The primary challenge that most companies face is navigating the data science hierarchy of needs from start to finish. A company’s journey will vary depending on how much data is being processed, what form the data comes in, and its overall objectives.
Implementing a Plan for Data Analytics (Recruiting Data Scientists)
The use cases of data analytics have driven many companies to seek services from data scientists. Indeed, having the right talent on a team can help a company reduces costs, maximize returns, and identify new opportunities. But finding data scientists sounds easier than it actually is. Demand for such positions has risen significantly since 2017 and it is a global phenomenon.
Data scientists are the heroes who will drive a business’ analytics approach. They help develop and install tools that help a business make better sense of data silos while working with other departments to develop strategies for acting upon these insights. Due to the shortage of data scientists in the market, companies have had to develop an effective strategy for leveraging business data while recruiting top talent.

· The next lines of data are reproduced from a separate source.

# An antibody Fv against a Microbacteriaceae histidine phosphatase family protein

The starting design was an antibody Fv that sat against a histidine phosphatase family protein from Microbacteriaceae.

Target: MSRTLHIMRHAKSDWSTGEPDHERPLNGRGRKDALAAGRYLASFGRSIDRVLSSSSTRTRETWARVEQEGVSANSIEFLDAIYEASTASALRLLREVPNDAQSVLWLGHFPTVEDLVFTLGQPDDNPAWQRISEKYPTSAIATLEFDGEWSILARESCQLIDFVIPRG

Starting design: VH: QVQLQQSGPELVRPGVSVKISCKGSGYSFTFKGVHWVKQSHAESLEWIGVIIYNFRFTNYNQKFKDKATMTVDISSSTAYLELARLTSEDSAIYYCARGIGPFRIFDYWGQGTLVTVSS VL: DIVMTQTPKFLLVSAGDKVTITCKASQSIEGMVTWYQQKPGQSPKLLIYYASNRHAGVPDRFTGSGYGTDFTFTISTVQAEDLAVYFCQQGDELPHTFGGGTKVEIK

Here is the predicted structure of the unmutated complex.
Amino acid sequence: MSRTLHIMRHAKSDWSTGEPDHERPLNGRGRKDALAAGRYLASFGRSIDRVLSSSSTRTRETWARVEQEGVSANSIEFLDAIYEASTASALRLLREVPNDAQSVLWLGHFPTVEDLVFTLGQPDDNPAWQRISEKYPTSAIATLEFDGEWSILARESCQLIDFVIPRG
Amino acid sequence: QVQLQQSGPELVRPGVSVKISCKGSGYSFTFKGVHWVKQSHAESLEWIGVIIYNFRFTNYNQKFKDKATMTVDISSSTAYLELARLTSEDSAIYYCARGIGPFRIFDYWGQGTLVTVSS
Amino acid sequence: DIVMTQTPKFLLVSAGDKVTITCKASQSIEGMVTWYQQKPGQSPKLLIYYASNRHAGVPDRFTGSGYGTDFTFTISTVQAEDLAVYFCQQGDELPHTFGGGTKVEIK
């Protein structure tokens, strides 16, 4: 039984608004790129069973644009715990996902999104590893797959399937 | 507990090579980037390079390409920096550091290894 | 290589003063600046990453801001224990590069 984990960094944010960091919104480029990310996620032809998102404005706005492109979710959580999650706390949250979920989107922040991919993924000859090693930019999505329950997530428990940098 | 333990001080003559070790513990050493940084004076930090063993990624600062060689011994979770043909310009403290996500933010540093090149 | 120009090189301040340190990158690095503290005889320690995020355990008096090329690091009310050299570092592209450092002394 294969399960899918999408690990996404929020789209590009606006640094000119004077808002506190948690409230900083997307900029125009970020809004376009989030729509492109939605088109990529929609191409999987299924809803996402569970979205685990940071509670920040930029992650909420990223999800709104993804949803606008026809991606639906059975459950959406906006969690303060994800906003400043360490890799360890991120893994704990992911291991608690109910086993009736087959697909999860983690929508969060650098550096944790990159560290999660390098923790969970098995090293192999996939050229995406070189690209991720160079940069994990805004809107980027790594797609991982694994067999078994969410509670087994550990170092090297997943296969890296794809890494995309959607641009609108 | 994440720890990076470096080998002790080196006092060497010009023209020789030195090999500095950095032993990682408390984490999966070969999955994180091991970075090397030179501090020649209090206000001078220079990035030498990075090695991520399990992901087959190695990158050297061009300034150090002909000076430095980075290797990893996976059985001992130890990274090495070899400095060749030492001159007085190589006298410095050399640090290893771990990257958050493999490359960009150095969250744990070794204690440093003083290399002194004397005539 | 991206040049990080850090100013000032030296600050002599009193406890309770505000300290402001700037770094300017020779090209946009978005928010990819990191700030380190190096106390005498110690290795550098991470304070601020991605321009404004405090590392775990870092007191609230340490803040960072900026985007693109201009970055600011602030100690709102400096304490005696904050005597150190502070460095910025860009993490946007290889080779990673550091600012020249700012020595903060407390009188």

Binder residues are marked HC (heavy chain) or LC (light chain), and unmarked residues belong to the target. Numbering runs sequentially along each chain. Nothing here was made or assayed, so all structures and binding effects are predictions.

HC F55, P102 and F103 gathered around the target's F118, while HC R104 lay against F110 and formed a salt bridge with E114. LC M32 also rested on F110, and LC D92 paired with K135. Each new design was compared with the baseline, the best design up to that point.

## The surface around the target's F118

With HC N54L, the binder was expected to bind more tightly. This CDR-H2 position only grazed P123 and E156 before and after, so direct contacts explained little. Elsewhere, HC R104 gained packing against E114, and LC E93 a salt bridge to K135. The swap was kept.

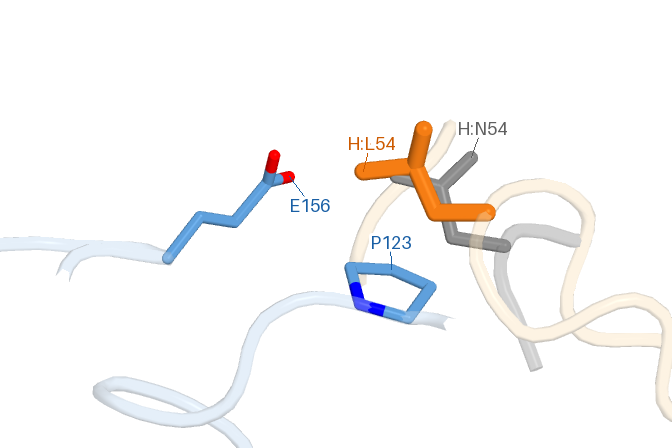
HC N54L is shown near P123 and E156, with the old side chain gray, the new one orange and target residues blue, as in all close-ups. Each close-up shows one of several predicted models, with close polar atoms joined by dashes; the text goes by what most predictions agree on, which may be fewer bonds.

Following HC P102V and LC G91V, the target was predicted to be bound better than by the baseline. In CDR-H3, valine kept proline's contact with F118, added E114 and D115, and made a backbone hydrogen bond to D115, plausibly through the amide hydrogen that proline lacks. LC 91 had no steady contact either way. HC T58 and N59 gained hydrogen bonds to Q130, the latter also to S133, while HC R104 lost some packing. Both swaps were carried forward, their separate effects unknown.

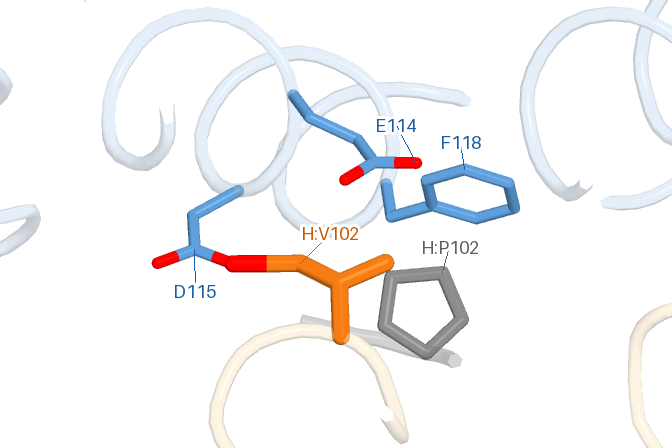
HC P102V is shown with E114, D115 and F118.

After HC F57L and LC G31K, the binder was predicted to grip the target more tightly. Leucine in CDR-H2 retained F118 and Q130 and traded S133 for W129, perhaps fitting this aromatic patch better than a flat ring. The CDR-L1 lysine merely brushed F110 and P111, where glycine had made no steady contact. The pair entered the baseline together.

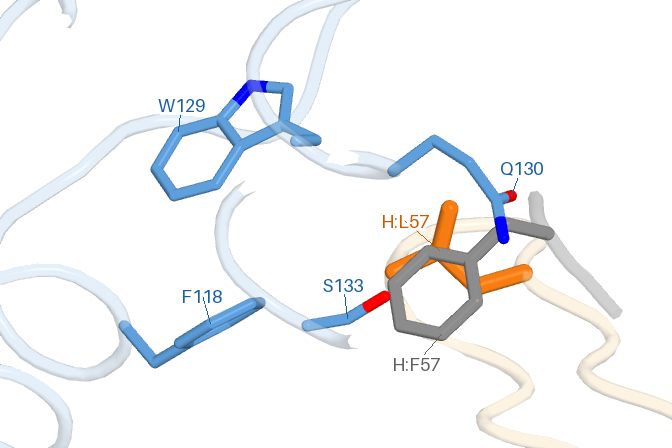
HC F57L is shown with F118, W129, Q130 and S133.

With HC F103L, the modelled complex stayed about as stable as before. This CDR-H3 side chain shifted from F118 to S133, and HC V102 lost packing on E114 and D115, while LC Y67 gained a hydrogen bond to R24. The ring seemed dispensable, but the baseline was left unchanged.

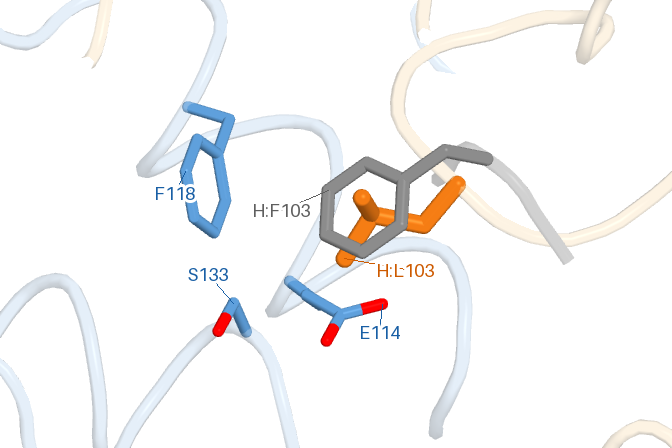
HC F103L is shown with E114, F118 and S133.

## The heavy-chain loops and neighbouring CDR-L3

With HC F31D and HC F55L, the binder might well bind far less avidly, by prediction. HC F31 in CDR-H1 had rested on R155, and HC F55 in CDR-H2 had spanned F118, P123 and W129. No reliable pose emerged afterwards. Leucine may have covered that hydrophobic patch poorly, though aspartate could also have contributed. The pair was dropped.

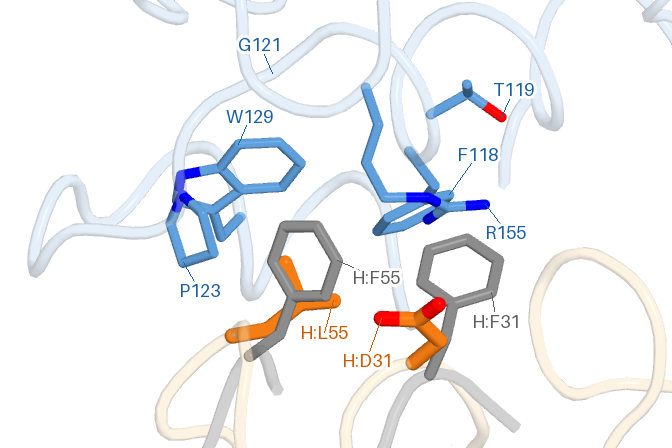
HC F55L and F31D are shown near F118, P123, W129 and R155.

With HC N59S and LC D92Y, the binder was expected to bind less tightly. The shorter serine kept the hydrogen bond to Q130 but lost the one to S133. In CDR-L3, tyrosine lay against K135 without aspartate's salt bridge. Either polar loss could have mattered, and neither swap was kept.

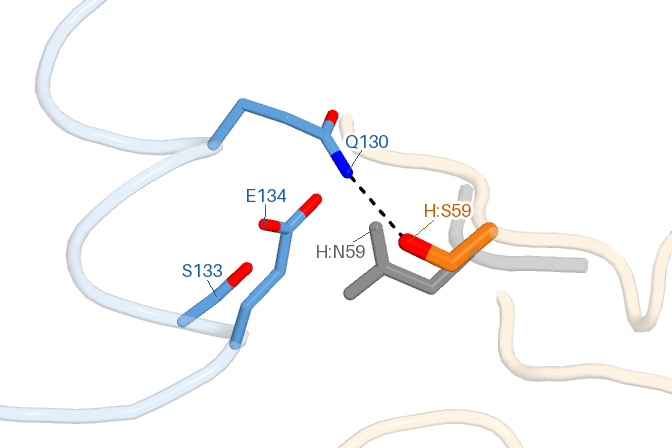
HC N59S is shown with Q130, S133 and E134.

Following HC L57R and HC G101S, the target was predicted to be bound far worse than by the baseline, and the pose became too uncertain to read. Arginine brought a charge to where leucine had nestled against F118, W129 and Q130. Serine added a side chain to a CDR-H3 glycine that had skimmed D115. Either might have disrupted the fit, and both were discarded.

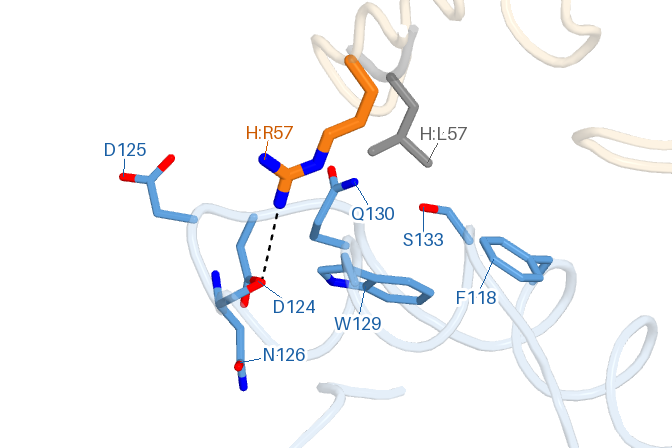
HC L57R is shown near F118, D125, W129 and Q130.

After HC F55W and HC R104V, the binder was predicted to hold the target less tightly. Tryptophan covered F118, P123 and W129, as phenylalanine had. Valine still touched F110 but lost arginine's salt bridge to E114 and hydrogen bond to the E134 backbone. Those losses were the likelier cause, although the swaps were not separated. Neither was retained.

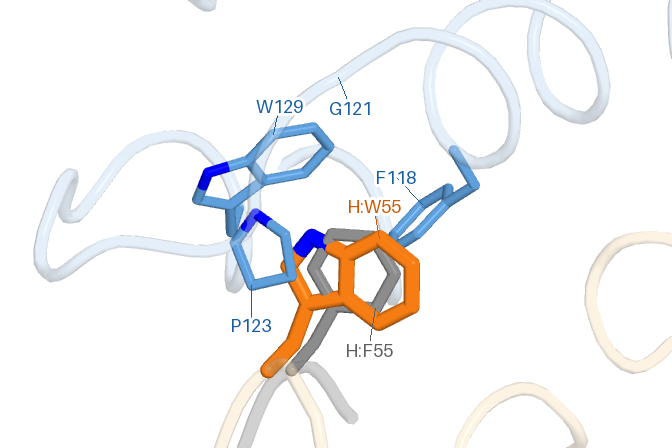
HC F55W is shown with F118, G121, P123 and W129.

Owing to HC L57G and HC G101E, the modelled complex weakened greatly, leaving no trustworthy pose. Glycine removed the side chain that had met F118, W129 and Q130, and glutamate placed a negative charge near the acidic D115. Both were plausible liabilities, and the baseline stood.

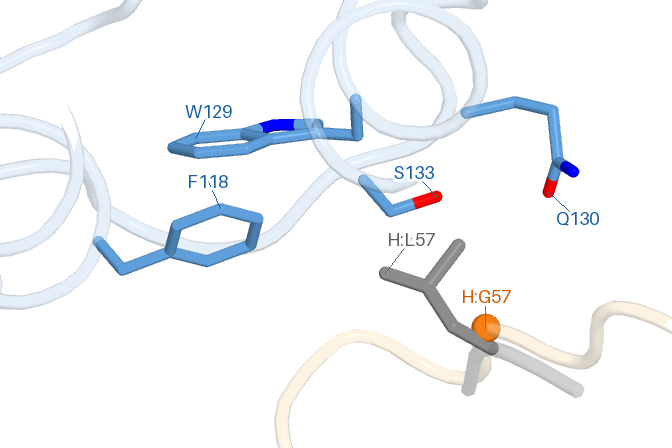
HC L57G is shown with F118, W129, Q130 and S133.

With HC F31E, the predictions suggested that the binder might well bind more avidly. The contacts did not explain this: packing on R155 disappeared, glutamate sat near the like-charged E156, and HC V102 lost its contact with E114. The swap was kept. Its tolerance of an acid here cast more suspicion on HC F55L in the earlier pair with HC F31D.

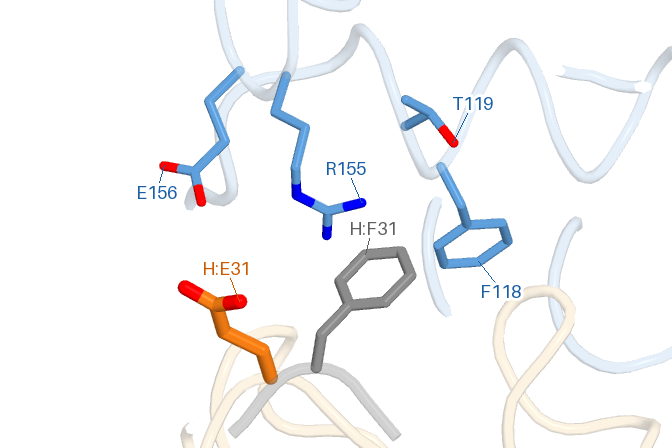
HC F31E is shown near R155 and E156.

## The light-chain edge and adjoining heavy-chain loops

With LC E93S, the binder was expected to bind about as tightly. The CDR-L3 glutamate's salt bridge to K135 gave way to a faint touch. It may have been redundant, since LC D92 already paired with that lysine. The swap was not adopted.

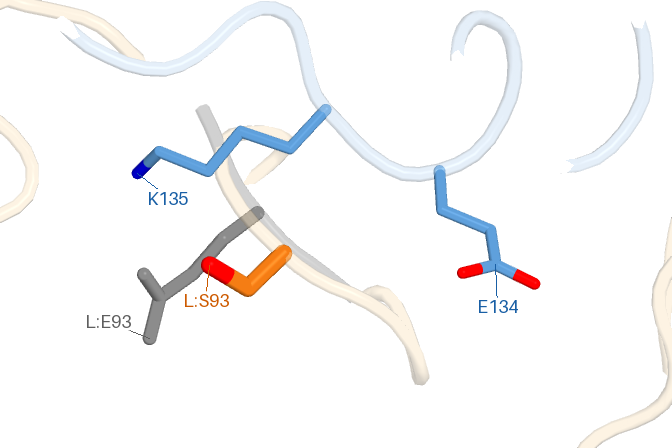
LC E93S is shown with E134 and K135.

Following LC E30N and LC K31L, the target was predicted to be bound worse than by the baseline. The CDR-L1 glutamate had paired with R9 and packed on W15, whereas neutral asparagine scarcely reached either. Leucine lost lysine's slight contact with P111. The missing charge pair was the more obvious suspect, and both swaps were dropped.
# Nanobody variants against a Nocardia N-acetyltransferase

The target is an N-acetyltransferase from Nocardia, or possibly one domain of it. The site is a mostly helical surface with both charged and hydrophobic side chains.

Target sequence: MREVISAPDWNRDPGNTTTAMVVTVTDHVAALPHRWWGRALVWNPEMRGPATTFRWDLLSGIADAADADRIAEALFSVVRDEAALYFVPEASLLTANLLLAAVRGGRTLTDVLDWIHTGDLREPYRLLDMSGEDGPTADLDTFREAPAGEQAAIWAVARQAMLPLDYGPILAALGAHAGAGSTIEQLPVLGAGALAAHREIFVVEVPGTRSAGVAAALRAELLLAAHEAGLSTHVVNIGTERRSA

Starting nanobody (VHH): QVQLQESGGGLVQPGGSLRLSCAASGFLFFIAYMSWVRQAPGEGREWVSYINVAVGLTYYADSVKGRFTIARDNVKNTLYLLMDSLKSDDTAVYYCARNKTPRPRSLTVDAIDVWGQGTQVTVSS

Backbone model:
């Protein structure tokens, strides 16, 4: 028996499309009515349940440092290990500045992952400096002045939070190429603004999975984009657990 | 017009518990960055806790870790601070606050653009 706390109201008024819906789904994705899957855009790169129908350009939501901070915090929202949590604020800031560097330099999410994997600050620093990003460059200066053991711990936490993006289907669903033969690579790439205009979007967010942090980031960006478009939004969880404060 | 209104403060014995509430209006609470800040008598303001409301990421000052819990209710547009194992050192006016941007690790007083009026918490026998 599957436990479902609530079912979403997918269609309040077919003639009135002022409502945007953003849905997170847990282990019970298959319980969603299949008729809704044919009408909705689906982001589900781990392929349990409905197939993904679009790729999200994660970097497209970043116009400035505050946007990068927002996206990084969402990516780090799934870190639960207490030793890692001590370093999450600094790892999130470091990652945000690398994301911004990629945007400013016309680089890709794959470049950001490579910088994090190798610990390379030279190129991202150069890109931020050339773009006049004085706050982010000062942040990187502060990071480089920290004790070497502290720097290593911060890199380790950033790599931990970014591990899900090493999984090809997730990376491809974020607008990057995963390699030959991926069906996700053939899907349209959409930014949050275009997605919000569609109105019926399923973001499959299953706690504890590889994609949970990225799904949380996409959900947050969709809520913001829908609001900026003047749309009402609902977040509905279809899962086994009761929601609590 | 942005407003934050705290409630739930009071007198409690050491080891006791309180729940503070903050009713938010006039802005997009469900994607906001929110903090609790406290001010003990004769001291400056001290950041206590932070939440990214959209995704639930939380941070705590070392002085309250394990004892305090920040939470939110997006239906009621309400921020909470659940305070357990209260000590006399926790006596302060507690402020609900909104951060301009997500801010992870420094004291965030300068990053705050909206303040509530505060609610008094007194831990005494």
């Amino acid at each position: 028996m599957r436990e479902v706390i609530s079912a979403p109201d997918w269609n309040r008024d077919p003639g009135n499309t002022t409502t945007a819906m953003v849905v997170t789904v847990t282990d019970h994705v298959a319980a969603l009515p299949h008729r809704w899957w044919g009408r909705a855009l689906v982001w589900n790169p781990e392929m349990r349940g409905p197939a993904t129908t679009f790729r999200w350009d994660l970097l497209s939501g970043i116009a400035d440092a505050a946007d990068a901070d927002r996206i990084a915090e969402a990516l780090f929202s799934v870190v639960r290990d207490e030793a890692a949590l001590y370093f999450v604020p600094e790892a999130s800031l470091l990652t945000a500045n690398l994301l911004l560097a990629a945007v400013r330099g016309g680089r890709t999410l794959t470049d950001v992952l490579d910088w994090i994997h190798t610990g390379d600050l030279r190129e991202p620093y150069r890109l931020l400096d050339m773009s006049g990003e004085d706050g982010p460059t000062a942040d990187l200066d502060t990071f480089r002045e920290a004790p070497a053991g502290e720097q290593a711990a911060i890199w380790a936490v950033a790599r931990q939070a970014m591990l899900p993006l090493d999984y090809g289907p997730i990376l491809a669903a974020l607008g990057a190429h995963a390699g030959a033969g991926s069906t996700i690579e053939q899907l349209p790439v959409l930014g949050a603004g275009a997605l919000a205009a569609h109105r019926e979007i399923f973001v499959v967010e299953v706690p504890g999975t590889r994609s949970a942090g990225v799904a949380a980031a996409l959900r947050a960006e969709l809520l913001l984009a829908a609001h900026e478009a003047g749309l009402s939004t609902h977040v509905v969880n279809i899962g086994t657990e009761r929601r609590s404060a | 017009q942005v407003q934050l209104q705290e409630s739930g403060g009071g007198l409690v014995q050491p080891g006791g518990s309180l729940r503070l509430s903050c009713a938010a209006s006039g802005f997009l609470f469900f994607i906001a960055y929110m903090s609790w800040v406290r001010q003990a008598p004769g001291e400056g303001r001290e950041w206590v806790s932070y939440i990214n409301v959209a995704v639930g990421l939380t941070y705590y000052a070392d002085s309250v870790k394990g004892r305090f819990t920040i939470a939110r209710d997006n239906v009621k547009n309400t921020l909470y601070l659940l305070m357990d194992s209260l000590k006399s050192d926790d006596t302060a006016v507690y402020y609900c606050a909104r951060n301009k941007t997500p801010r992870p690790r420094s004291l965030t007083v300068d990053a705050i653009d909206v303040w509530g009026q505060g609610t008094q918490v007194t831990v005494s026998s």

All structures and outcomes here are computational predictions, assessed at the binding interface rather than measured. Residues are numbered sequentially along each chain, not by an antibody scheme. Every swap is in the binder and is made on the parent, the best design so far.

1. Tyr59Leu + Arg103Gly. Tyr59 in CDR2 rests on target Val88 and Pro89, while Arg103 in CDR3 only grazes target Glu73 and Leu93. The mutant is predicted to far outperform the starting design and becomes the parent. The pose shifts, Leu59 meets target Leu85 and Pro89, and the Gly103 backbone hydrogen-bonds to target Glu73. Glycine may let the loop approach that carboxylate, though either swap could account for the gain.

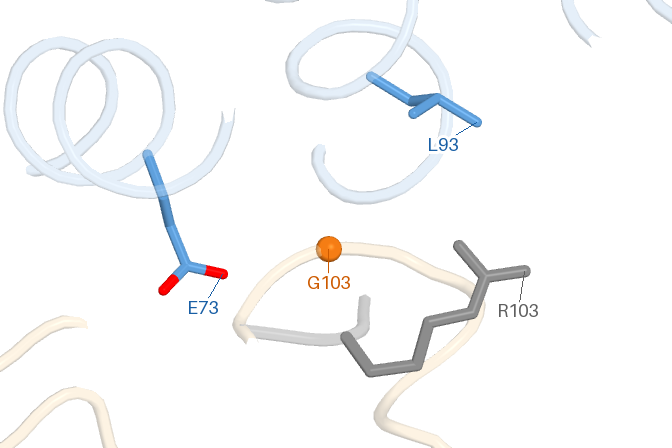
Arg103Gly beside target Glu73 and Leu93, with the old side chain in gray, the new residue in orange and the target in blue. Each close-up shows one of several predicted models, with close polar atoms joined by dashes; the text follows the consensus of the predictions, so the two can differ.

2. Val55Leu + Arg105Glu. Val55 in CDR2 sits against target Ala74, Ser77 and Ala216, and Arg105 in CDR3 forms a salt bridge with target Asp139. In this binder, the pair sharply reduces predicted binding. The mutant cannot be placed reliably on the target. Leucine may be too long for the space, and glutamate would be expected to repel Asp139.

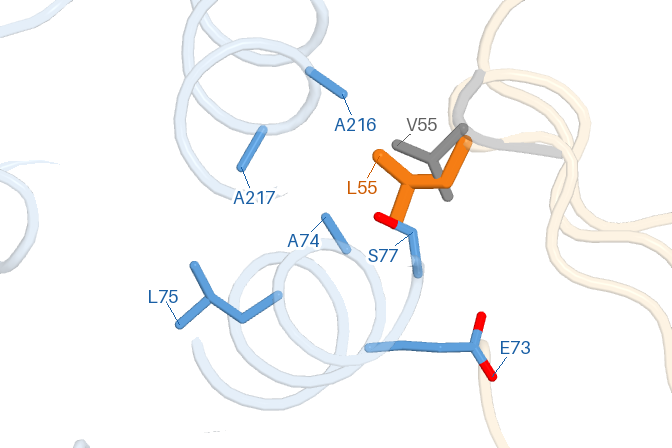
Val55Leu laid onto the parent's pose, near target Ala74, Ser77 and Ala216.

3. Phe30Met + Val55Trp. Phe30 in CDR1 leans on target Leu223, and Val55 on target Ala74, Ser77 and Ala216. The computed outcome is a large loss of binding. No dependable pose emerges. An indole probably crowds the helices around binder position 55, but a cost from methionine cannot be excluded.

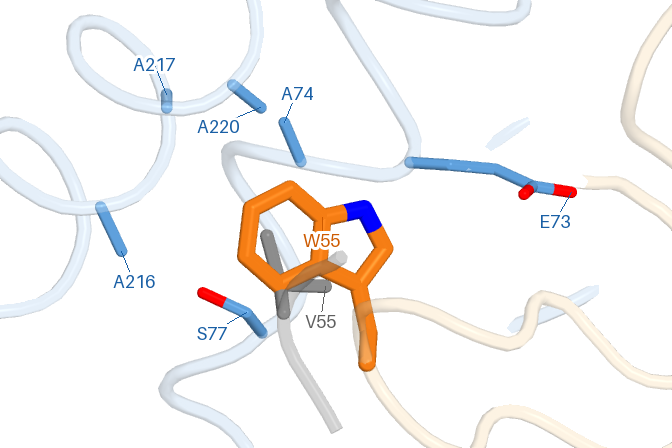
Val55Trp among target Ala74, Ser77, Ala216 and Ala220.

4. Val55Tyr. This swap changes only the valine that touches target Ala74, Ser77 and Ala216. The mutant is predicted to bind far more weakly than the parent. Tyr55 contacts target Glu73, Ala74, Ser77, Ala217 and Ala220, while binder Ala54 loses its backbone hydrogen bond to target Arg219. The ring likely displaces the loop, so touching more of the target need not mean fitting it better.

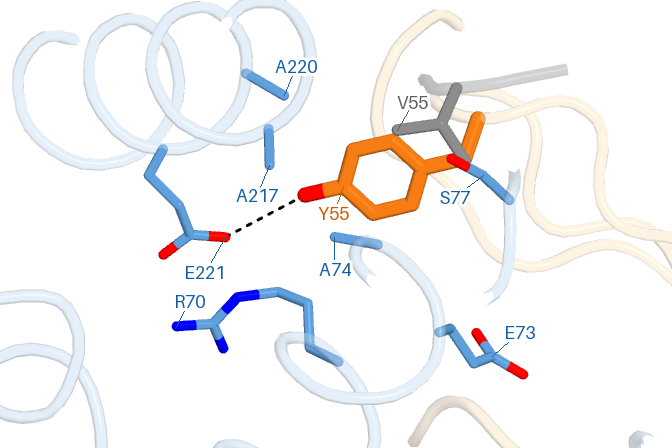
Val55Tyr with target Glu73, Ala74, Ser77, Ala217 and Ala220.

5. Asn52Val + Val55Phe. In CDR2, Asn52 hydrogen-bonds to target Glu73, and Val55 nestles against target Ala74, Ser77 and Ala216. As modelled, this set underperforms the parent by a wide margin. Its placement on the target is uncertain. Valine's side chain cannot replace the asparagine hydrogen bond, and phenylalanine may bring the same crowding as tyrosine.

The first step is thinking ahead. Determine what the central goal of the data strategy is, and develop a roadmap for pursuing the goals. A company doesn’t need highly expensive or futuristic tools to start leveraging business data. In fact, the data science hierarchy of needs starts with basic data collection. This involves instruments, sensors, external data sources, and user-generated content. The need for data science has resulted in many tools available to help a business start on the path to data analytics, including software that contains data mining features and other statistical tools.
The next step is hiring talent that can fulfill specific roles within an organization. The official name of the position is less relevant when compared to assigning appropriate responsibilities towards business goals. Therefore, focusing on creating positions that are tailored towards solving specific problems typically helps build solid teams. This is a team effort where a company may have multiple personnel working together to address challenges the analysis identified.
The effect of AI on GRC
Data analytics in general (and AI in particular) has a significant role to play when it comes to Governance, Risk and Compliance. The oversight environment is becoming increasingly complex as businesses collect larger amounts of data. Furthermore, cybersecurity threats targeting personally identifiable data are growing by the day. Without a reliable GRC strategy, a company may be vulnerable to hacking and costly fines from regulatory bodies. The good news is that AI can be used to streamline GRC functions.
Companies are using machine learning to detect and respond to incoming hack attempts while implementing workflows that fall in line with guidelines from regulatory bodies. For example, risk assessment calculations can be automated, data storage and transportation channels can be secured, and payments to vendors can be streamlined. Machine learning uses past data to determine future trends that are relevant to a business.
GRC personnel such as risk managers, auditors, and compliance officials can obtain real-time information regarding the current state of affairs within each field.
With the right infrastructure, a company can automate GRC workflows and significantly cut costs. Using AI for compliance reduces the risk of mistakes made in record keeping, risk assessment, and data storage/analysis. Accuracy is key to compliance, and AI provides the tools necessary to achieve this goal by ensuring large data stores don’t become a liability for the company.